16. The multi-nozzle ink jet recording device according to claim 4, wherein the deflecting electric field deflects the ink droplets charged by the charging electric field toward a deflecting direction perpendicular to the line direction by an amount depending on a charging amount of the ink droplets charged by the charging electric field.

17. The multi-nozzle ink jet recording device according to claim 4, further comprising a plurality of the pairs of electrodes, wherein the print head includes a plurality of head units each formed with the orifice line, and the plurality of the pairs of electrodes are provided for corresponding ones of the head units.

18. A printing method using a multi-nozzle ink jet recording device including components that including: a print head formed with a orifice line extending in a line direction and including a plurality of orifices; ejection means for ejecting ink droplets through the plurality of orifices, the ink- droplets having a uniform shape and separated from one another; a pair of electrodes common to all the plurality of orifices; and generating means for generating a charging electric field and a deflecting electric field at the same time by applying a voltage to the pair of electrodes, the charging electric field being generated near the orifices and having a magnitude that changes at an ink-ejection frequency and charging the ink droplets, the deflecting electric field having a constant magnitude and deflecting a flying direction of the ink droplets, the method comprising the step of:controlling the components to eject the ink droplets at a uniform ink-ejection frequency onto all grid corners of a rectangular coordinate system defined on a recording medium.

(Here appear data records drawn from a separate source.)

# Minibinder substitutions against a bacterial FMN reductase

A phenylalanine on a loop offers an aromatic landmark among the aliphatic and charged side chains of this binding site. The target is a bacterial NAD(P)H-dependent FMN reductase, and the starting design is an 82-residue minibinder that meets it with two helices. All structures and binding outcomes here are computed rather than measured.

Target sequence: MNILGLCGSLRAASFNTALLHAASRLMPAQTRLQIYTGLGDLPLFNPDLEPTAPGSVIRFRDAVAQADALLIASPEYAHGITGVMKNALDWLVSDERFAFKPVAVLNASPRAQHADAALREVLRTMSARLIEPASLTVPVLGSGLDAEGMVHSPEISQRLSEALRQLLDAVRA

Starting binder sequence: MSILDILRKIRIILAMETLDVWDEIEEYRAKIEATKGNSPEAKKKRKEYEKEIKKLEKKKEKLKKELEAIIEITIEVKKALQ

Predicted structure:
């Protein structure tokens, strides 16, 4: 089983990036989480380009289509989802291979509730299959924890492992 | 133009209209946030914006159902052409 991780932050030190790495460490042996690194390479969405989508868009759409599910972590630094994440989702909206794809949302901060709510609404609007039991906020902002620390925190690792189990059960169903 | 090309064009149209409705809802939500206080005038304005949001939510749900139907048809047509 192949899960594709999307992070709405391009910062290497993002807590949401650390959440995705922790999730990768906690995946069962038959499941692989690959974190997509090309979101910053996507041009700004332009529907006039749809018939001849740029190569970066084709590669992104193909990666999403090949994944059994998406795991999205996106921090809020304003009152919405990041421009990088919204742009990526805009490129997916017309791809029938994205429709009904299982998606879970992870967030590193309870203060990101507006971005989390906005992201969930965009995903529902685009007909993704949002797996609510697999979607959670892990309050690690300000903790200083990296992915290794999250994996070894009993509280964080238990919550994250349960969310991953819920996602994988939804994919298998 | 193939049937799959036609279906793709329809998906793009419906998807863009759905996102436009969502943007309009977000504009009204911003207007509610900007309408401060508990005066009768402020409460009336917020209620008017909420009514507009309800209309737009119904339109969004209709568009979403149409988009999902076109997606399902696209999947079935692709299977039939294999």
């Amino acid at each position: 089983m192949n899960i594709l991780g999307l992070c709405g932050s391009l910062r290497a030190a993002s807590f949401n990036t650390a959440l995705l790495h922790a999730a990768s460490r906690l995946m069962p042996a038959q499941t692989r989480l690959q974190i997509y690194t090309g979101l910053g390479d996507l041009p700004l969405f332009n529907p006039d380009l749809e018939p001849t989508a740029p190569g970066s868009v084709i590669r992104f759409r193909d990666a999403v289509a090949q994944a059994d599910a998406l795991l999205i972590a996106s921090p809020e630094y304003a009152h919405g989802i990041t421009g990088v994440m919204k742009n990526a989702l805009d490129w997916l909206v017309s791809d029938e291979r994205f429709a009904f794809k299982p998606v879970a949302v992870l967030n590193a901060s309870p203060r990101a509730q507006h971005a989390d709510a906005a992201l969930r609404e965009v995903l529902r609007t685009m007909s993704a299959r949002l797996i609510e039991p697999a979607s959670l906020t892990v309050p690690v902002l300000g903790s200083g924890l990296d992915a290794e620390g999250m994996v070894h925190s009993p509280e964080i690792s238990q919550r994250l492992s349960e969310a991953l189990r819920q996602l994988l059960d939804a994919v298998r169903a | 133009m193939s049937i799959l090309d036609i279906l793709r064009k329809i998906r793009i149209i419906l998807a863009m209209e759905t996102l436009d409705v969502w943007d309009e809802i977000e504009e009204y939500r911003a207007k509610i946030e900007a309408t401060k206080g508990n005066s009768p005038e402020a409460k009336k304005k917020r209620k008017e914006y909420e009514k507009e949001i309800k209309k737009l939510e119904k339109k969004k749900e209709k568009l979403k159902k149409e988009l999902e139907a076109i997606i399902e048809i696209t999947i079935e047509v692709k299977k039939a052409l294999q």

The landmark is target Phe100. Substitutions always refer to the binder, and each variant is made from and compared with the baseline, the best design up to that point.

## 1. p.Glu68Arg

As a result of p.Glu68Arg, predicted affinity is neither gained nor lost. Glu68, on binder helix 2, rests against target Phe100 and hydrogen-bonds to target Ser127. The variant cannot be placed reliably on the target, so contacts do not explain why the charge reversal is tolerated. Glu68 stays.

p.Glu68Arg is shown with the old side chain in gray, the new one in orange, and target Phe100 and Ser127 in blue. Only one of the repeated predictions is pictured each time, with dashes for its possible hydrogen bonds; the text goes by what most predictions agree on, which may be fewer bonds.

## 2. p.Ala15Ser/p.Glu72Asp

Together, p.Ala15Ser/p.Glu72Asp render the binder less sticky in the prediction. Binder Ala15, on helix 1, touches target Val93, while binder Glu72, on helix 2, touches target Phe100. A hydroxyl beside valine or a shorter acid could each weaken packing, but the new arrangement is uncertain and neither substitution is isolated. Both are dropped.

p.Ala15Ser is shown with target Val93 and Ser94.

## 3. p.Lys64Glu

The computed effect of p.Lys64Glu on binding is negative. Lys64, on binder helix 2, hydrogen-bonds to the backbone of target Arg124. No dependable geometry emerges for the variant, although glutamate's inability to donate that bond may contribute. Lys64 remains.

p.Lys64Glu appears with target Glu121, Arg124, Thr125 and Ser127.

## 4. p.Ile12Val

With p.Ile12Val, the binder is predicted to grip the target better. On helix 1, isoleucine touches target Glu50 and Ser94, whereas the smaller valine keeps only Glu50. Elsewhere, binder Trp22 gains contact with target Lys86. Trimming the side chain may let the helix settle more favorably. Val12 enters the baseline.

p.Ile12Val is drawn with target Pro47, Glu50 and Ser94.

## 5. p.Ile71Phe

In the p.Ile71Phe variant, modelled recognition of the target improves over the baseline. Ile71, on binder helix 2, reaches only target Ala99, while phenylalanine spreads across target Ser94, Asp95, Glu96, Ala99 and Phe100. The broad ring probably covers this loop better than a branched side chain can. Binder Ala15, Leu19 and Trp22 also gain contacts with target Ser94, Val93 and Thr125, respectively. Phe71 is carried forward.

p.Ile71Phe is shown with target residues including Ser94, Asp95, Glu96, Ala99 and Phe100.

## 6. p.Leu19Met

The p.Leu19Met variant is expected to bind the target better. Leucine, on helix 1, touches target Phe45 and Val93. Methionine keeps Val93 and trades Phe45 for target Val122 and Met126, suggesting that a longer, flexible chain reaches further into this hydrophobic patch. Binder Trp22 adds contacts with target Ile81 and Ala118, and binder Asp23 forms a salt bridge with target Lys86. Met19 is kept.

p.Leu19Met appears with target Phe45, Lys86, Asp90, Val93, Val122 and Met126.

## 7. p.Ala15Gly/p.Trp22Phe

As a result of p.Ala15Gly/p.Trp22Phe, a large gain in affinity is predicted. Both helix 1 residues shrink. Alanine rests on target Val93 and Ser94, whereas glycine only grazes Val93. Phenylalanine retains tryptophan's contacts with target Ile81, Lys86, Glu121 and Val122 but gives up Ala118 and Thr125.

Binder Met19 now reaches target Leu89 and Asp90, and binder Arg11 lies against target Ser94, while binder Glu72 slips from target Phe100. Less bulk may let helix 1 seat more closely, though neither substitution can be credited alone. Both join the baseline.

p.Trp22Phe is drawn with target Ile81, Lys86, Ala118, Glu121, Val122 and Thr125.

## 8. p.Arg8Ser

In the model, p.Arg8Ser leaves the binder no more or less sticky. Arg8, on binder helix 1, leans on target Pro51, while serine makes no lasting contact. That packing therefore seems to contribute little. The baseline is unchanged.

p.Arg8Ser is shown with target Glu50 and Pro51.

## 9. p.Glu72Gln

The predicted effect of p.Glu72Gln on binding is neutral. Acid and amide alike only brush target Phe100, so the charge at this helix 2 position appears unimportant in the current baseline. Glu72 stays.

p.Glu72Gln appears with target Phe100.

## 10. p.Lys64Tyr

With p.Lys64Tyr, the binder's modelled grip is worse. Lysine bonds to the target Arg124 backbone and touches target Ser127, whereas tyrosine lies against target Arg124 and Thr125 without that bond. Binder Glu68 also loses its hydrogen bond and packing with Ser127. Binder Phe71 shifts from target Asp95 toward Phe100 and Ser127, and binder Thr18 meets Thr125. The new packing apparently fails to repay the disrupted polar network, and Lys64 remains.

19. The printing method according to claim 18, wherein the ink droplets ejected through a single one of the plurality of orifices impact on a plurality of dispersed scanning lines.

20. The printing method according to claim 19, wherein a plurality ones of the ink droplets ejected through different ones of the plurality of orifices impact on a single position, thereby forming a single dot on the recording medium.

21. A printing method using a multi-nozzle ink jet recording device comprising components including: a print head formed with a orifice line extending in a line direction and including a plurality of orifices aligned at a uniform orifice pitch; ejection means for ejecting ink droplets through the plurality of orifices, the ink droplets having a uniform shape and separated from one another; a pair of electrodes common to all the plurality of orifices; and generating means for generating a charging electric field and a deflecting electric field at the same time by applying a voltage to the pair of electrodes, the charging electric field being generated near the orifices and having a magnitude that changes at an ink-ejection frequency and charging the ink droplets, the deflecting electric field having a constant magnitude and deflecting a flying direction of the ink droplets, the method comprising the step of:controlling the components to eject the ink droplets at a uniform ink-ejection frequency onto all grid corners of a non-rectangular coordinate system defined on a honeycomb-shaped recording medium.